Records for the task:
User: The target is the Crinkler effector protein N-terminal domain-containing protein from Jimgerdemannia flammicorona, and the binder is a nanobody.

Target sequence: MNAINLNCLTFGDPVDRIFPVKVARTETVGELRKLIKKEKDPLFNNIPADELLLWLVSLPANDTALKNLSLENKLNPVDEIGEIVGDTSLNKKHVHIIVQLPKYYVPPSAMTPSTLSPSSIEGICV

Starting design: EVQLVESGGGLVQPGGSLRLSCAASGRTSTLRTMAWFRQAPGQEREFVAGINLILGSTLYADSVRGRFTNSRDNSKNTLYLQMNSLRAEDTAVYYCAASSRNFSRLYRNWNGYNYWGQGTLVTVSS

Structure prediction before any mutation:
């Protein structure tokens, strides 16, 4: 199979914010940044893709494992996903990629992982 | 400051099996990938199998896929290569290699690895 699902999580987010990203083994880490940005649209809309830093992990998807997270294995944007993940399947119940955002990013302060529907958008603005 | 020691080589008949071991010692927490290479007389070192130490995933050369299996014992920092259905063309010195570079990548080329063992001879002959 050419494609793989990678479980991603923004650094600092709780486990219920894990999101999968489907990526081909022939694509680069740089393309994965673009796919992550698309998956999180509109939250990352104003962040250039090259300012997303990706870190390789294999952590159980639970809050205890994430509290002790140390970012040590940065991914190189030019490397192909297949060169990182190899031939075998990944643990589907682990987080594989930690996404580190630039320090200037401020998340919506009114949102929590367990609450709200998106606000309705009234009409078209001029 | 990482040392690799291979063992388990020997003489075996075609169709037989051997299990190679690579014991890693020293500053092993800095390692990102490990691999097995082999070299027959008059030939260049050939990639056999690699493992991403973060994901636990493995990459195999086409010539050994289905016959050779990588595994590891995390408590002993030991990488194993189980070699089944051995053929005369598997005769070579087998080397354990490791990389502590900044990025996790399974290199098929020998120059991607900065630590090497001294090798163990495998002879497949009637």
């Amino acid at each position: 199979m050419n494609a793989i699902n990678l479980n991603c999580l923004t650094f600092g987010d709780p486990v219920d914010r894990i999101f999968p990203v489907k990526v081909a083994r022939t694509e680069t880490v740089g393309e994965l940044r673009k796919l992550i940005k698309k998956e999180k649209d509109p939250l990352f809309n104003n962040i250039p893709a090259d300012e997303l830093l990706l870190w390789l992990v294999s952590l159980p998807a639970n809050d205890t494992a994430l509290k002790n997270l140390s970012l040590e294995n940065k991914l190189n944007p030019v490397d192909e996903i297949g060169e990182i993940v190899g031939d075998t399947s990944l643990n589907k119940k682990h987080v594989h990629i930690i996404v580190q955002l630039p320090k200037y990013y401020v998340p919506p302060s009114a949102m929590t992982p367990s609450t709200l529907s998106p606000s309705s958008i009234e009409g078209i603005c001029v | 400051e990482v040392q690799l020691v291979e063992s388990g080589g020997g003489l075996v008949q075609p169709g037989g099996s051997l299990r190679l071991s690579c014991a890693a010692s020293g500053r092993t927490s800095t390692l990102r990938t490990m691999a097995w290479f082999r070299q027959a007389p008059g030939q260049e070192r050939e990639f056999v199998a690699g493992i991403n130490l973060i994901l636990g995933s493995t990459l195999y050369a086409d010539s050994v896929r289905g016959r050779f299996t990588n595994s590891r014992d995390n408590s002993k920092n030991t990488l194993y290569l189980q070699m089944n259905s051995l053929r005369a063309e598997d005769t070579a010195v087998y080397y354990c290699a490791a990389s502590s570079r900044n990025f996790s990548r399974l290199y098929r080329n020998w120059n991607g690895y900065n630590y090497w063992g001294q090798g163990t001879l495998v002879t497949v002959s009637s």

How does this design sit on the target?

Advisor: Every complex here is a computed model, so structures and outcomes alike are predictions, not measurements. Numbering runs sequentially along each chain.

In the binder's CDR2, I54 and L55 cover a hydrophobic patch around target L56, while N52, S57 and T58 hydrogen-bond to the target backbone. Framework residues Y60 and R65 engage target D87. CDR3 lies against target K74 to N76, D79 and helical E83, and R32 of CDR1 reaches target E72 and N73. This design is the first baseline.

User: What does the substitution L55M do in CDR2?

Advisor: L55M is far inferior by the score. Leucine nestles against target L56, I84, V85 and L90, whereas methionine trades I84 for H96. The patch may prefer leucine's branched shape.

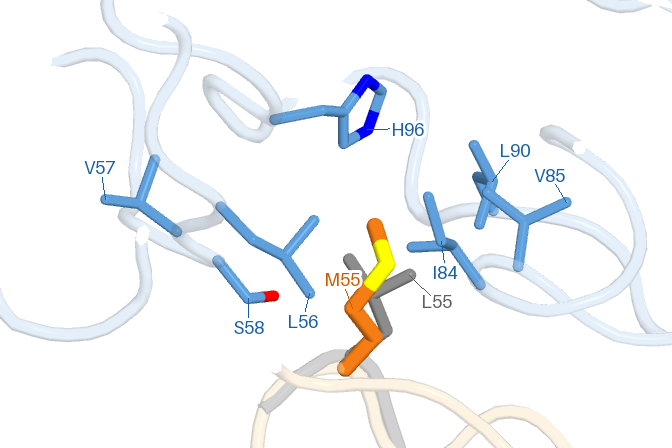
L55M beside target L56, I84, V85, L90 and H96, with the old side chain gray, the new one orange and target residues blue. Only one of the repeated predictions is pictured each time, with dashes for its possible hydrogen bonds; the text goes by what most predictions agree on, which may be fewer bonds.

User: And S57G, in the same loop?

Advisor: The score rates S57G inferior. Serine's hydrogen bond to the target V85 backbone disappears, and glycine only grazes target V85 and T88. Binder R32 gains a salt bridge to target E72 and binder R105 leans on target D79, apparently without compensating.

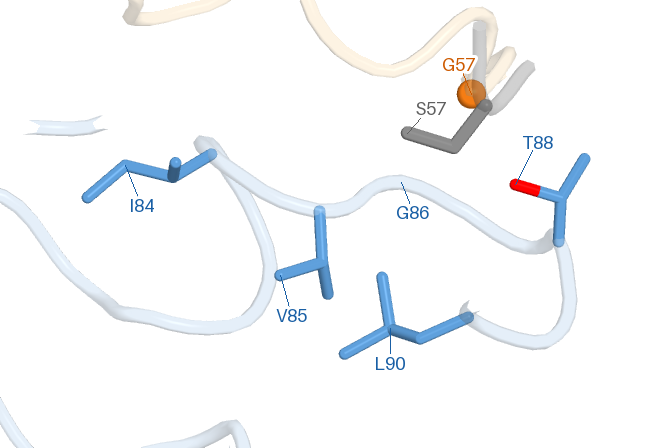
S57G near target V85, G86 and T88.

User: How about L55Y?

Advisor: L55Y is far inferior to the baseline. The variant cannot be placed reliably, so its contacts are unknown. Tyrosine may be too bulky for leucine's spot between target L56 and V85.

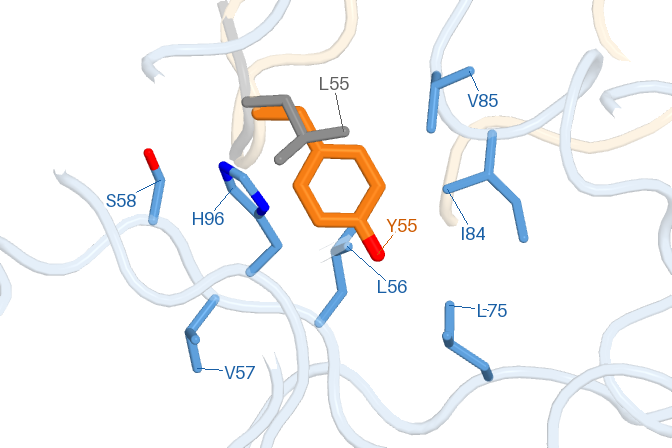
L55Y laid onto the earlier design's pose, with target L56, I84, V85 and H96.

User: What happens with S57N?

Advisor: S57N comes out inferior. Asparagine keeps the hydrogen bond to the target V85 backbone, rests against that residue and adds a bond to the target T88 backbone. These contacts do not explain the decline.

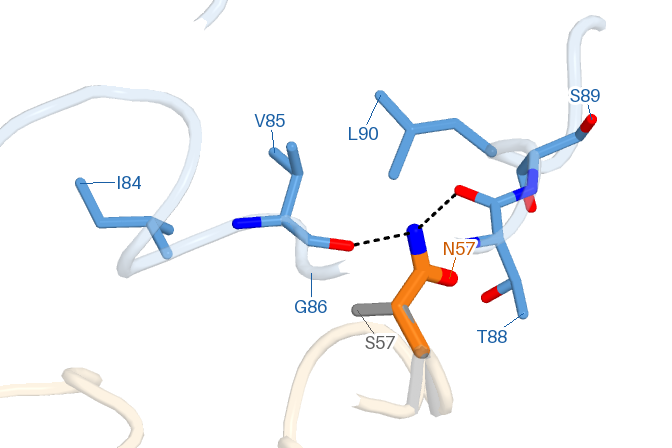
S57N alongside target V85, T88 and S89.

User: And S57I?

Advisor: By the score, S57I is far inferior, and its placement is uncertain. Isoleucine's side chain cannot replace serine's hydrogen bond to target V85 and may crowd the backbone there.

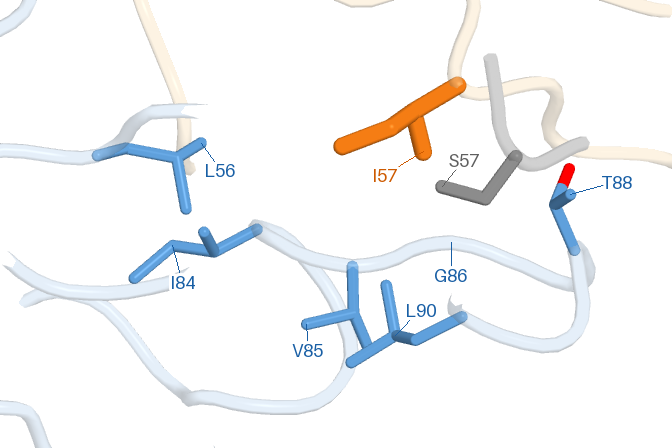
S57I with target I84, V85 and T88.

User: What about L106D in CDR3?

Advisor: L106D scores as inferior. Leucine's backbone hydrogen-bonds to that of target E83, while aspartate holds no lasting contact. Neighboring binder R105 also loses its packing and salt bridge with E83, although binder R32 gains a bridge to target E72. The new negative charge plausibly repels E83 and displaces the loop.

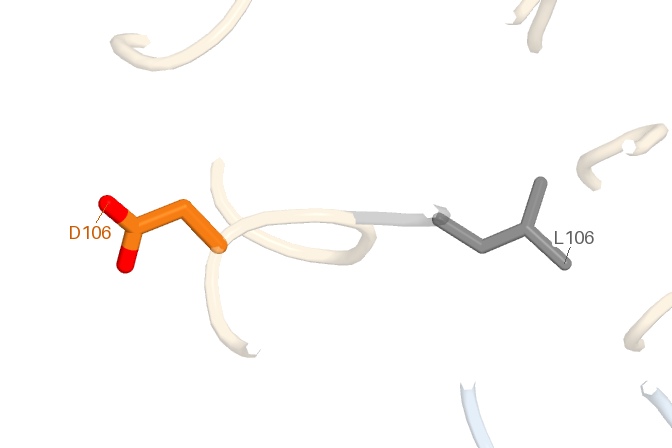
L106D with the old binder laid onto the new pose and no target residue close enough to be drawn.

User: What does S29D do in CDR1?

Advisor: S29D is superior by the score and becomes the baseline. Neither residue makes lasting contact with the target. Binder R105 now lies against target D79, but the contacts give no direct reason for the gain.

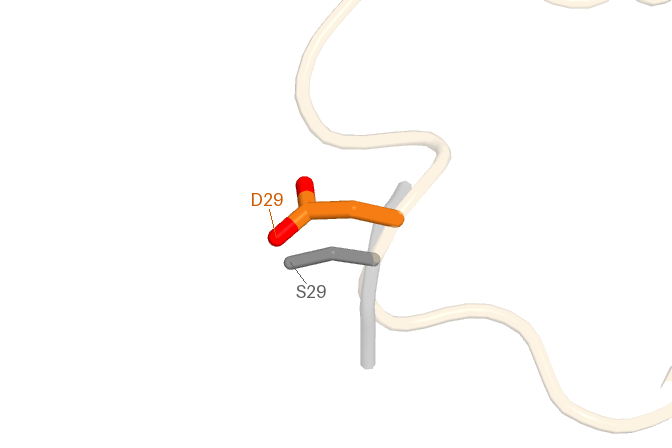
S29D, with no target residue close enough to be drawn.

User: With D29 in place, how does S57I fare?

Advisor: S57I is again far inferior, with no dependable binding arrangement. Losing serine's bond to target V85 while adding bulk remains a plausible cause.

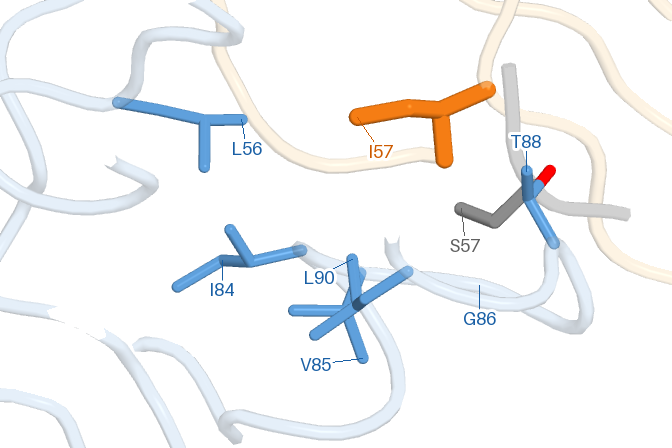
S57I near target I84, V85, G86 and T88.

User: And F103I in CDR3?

Work order: Return the entries exactly through the "Structure prediction before" line.

The completed task:
User: The target is the Crinkler effector protein N-terminal domain-containing protein from Jimgerdemannia flammicorona, and the binder is a nanobody.

Target sequence: MNAINLNCLTFGDPVDRIFPVKVARTETVGELRKLIKKEKDPLFNNIPADELLLWLVSLPANDTALKNLSLENKLNPVDEIGEIVGDTSLNKKHVHIIVQLPKYYVPPSAMTPSTLSPSSIEGICV

Starting design: EVQLVESGGGLVQPGGSLRLSCAASGRTSTLRTMAWFRQAPGQEREFVAGINLILGSTLYADSVRGRFTNSRDNSKNTLYLQMNSLRAEDTAVYYCAASSRNFSRLYRNWNGYNYWGQGTLVTVSS

Structure prediction before any mutation:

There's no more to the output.